══ Records provided ══

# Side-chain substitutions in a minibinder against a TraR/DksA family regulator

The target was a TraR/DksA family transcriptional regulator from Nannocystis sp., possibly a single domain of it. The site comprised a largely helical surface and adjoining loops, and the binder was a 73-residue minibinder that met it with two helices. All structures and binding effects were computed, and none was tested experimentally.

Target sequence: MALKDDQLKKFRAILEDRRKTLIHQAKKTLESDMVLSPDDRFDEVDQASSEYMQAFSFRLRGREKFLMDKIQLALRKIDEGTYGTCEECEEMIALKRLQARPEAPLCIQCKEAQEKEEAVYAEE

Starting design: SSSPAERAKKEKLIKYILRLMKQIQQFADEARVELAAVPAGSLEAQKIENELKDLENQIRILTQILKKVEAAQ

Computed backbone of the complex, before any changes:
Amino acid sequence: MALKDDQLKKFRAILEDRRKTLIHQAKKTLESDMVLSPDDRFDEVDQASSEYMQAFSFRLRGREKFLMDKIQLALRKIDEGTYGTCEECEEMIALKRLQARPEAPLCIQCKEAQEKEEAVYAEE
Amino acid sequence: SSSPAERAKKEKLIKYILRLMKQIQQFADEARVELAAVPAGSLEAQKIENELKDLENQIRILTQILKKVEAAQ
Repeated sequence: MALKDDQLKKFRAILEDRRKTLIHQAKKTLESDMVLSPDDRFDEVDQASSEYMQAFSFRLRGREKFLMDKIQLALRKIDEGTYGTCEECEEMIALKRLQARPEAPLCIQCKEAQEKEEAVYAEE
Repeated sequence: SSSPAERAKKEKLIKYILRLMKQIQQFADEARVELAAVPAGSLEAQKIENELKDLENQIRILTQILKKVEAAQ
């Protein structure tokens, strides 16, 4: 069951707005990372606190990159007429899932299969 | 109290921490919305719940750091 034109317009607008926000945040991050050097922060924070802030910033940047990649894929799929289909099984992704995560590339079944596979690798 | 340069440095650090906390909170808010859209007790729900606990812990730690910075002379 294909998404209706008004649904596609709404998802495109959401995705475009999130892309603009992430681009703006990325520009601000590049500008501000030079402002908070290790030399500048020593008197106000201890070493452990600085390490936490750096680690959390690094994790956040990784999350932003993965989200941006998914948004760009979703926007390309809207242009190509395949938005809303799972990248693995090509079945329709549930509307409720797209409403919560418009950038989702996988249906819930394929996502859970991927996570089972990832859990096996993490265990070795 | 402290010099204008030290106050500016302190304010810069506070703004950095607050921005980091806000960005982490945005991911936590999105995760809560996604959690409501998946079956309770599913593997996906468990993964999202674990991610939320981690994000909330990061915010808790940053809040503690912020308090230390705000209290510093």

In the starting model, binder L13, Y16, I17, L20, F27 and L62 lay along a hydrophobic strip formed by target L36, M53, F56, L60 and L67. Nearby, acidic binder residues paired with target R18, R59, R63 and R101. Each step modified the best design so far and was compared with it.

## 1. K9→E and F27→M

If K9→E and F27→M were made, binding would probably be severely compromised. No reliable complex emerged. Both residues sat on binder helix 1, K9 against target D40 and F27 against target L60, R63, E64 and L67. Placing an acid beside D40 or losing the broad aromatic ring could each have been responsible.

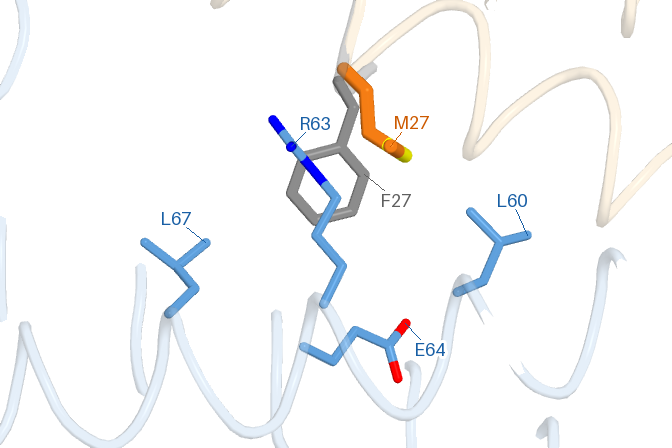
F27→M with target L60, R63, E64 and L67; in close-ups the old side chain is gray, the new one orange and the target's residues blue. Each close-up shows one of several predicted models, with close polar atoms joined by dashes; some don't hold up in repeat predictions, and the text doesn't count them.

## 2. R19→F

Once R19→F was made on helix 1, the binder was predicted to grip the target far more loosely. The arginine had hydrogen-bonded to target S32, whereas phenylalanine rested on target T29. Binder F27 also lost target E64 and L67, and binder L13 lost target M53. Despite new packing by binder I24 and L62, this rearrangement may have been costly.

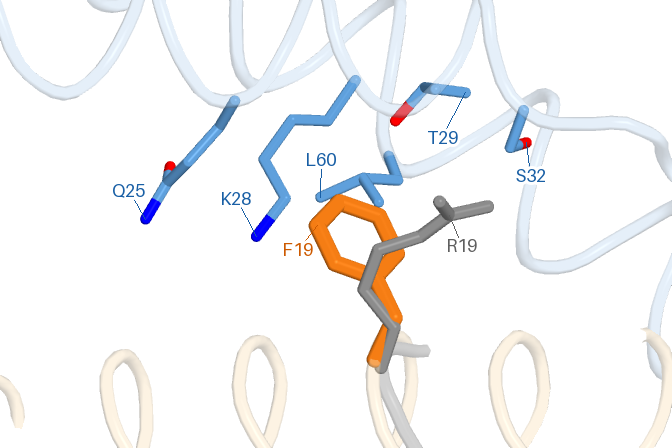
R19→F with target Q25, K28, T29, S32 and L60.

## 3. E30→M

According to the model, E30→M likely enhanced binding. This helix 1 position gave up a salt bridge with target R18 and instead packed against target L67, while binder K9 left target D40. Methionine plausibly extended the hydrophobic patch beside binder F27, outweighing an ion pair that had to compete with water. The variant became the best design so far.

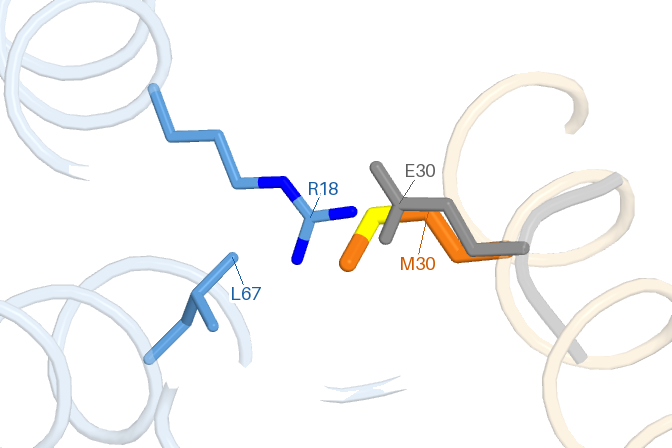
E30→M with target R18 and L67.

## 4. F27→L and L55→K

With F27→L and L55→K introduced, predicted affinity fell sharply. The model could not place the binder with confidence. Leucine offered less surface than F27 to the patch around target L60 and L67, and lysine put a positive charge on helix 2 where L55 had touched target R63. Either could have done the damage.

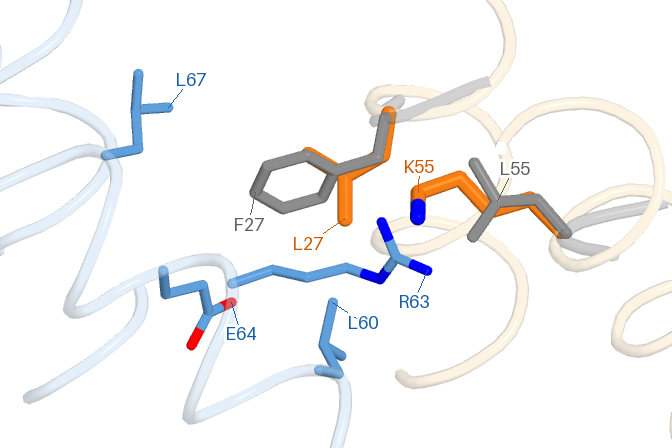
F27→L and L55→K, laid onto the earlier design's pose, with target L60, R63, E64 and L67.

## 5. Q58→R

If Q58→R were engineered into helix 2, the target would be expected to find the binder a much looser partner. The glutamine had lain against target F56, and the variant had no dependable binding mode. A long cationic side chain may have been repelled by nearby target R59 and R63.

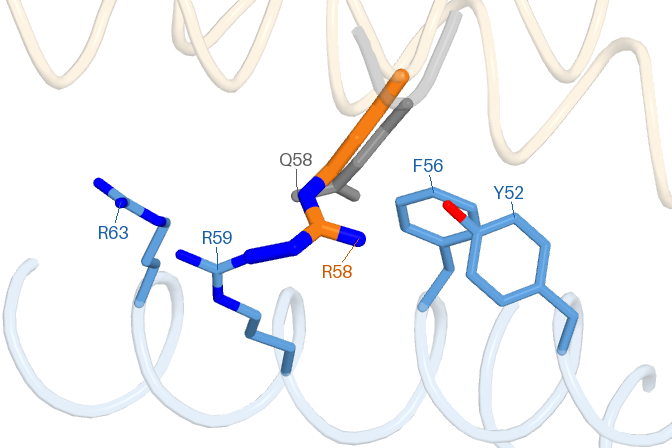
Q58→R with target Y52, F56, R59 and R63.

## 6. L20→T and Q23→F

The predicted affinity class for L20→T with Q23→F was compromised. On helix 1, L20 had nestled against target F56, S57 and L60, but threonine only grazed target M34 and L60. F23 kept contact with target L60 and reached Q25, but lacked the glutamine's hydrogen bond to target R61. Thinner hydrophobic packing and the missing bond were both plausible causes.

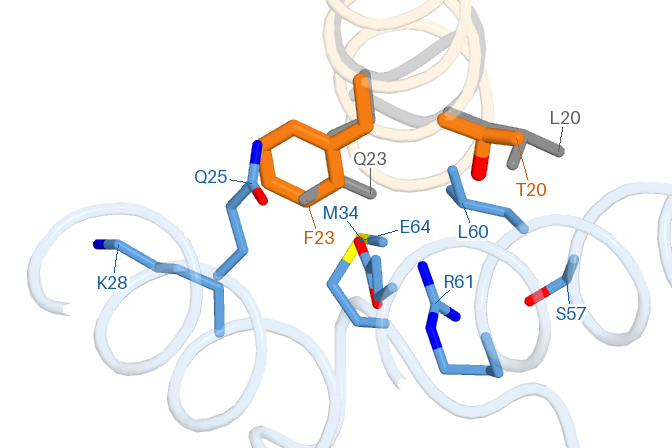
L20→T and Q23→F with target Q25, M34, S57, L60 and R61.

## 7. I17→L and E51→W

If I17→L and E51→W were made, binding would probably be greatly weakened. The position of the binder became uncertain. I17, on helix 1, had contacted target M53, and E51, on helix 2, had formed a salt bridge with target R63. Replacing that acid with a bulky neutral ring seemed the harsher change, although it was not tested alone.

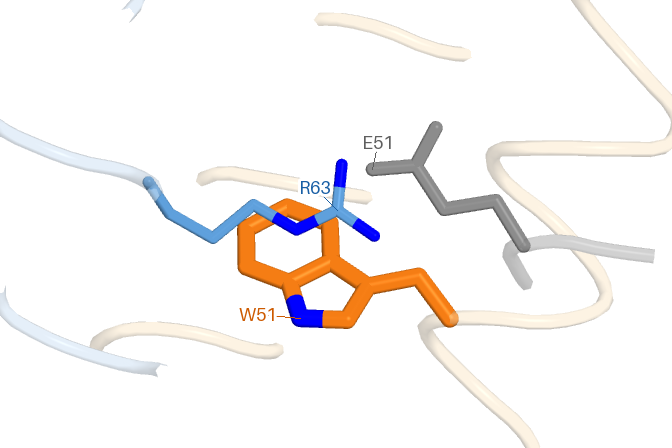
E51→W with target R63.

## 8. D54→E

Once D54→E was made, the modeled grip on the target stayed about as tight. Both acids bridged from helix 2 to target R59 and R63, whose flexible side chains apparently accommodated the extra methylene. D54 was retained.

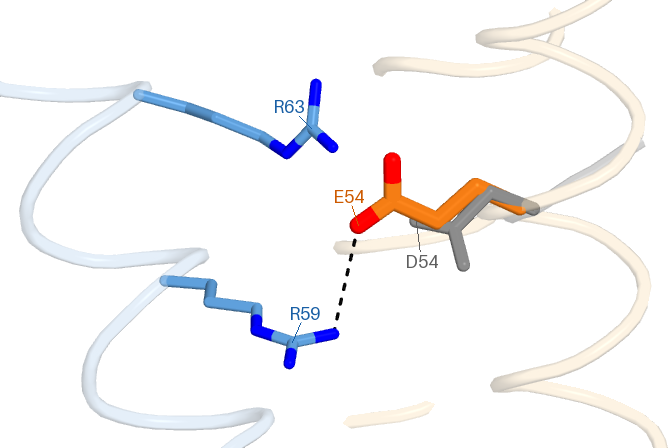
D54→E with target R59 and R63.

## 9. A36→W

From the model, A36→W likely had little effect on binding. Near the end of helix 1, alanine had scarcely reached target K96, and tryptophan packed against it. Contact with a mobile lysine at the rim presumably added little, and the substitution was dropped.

═══
══ Records provided ══

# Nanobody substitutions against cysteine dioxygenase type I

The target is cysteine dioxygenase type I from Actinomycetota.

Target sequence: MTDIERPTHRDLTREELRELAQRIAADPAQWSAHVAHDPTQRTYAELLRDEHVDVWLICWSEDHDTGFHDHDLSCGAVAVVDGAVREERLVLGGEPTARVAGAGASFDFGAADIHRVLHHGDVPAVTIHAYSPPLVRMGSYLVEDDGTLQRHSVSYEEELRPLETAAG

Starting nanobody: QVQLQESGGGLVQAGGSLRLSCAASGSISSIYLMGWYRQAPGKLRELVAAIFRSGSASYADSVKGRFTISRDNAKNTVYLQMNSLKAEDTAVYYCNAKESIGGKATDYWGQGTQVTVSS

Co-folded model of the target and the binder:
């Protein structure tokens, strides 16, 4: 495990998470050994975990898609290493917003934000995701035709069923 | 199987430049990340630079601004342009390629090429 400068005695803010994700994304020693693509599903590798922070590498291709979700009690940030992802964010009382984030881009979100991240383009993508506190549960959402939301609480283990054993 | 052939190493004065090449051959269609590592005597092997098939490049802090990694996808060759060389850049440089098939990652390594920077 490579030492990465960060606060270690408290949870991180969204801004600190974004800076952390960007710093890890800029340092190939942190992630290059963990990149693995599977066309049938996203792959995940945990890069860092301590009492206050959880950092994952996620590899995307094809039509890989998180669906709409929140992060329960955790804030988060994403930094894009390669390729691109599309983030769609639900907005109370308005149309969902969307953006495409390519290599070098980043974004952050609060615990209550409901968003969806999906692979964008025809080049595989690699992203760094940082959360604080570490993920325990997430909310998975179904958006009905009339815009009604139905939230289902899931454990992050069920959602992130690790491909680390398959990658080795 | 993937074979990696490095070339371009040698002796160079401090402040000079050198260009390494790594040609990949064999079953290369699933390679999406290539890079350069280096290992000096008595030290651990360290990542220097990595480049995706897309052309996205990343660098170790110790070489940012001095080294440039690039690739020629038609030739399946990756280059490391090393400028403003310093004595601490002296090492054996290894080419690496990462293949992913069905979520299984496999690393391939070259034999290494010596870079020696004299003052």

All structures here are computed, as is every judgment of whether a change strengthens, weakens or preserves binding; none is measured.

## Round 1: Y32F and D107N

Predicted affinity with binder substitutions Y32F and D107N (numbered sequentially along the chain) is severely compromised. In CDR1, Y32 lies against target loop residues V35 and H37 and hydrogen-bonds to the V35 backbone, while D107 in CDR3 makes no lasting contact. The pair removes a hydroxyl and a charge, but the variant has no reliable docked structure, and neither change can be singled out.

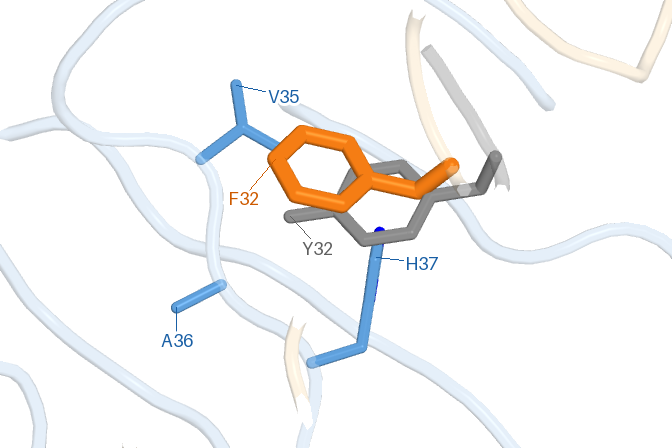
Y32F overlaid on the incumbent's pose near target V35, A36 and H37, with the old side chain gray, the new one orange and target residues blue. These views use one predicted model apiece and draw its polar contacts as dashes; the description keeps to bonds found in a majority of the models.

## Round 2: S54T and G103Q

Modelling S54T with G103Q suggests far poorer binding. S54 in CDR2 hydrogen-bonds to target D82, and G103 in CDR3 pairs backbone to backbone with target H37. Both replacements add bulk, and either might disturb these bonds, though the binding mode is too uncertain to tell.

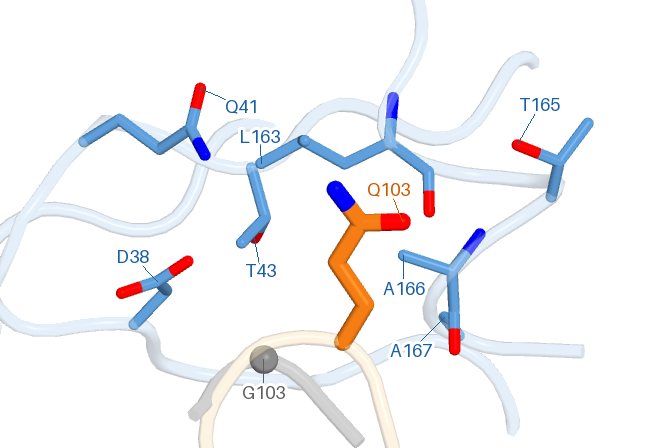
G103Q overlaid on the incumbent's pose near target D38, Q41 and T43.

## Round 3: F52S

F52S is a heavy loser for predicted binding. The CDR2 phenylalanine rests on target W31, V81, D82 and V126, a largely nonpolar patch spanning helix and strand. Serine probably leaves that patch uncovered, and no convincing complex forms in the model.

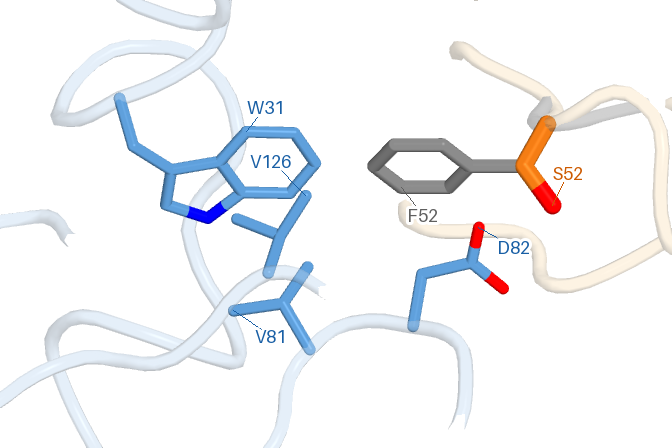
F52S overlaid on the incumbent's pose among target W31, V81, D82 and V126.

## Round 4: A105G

═══
══ Records provided ══

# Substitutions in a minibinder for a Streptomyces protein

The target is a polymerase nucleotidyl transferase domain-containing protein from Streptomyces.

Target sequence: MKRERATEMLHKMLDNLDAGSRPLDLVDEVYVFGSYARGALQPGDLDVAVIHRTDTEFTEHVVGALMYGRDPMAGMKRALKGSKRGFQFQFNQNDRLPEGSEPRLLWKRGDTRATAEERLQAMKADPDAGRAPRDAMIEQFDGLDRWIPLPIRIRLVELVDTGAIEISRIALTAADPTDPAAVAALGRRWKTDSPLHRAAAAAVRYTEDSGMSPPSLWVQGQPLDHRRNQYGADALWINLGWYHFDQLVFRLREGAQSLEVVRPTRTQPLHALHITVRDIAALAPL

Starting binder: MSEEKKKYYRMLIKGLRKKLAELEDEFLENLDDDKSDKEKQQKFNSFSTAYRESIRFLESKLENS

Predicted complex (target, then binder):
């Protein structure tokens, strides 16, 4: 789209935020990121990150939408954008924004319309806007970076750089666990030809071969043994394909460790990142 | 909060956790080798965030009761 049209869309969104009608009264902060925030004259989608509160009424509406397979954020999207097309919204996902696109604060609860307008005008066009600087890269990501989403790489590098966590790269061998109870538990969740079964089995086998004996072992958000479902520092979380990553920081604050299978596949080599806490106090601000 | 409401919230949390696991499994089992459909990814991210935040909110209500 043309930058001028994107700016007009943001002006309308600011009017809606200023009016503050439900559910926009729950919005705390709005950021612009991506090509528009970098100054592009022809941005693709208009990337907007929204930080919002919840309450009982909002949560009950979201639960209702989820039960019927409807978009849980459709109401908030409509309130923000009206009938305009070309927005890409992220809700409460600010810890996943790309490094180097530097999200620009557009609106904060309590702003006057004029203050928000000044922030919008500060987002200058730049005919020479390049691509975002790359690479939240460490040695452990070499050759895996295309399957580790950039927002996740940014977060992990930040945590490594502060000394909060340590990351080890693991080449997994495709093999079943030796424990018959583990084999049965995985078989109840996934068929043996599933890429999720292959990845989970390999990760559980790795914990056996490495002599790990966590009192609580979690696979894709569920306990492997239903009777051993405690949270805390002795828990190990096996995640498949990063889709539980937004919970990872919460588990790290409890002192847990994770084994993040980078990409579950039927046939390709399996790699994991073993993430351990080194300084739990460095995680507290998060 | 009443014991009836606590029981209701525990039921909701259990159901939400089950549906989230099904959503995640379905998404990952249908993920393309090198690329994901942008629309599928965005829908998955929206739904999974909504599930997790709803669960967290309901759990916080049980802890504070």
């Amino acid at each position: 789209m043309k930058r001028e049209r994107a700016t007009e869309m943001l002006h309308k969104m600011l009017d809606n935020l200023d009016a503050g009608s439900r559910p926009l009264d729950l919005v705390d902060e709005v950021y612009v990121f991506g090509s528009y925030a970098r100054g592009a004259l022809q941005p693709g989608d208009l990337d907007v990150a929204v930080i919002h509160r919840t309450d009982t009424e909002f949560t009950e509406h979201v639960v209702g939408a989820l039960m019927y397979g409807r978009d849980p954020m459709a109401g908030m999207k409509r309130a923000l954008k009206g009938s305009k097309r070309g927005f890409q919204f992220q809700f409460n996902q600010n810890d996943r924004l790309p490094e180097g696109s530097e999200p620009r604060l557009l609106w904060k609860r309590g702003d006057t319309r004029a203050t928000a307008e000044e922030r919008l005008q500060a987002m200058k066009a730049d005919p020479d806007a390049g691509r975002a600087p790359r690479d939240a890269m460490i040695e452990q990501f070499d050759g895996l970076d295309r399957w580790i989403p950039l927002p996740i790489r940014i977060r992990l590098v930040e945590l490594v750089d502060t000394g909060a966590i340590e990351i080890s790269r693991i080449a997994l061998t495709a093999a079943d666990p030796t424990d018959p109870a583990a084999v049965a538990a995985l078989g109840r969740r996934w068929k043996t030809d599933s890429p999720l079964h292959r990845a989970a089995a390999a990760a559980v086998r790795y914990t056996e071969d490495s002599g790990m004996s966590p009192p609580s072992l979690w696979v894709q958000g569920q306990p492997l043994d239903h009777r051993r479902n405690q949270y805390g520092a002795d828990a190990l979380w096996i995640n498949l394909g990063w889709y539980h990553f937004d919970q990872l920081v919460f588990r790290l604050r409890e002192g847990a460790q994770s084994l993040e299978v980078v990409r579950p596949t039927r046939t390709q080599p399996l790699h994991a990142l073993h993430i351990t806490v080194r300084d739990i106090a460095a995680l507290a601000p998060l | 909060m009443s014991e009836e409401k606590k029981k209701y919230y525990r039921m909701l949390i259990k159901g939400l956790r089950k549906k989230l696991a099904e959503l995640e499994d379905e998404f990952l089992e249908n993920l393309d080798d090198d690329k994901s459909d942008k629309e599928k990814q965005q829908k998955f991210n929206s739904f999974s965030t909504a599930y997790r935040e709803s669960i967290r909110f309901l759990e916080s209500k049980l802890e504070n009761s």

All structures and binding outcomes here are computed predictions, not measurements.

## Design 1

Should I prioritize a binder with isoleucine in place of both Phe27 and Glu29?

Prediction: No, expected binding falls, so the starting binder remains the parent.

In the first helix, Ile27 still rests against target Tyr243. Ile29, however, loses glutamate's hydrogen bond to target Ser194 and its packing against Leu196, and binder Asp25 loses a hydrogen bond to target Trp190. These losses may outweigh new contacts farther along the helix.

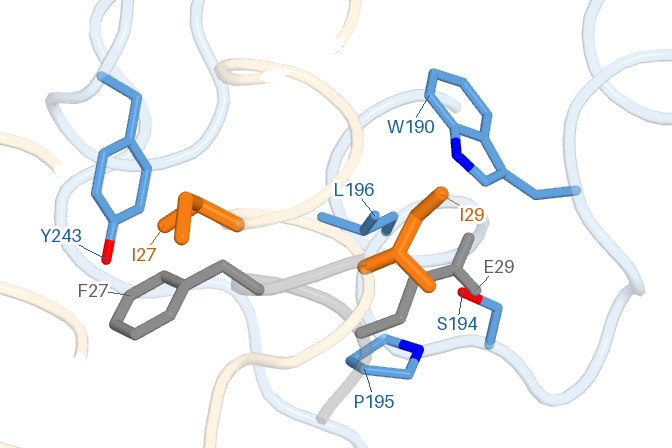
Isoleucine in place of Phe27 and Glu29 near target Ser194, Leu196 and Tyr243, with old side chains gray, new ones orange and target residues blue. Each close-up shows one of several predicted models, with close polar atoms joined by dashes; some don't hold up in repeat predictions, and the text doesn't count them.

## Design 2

═══

Whenever a line of the entries contains "family", it counts toward the total; state that total alone.

## Answer to this exercise
2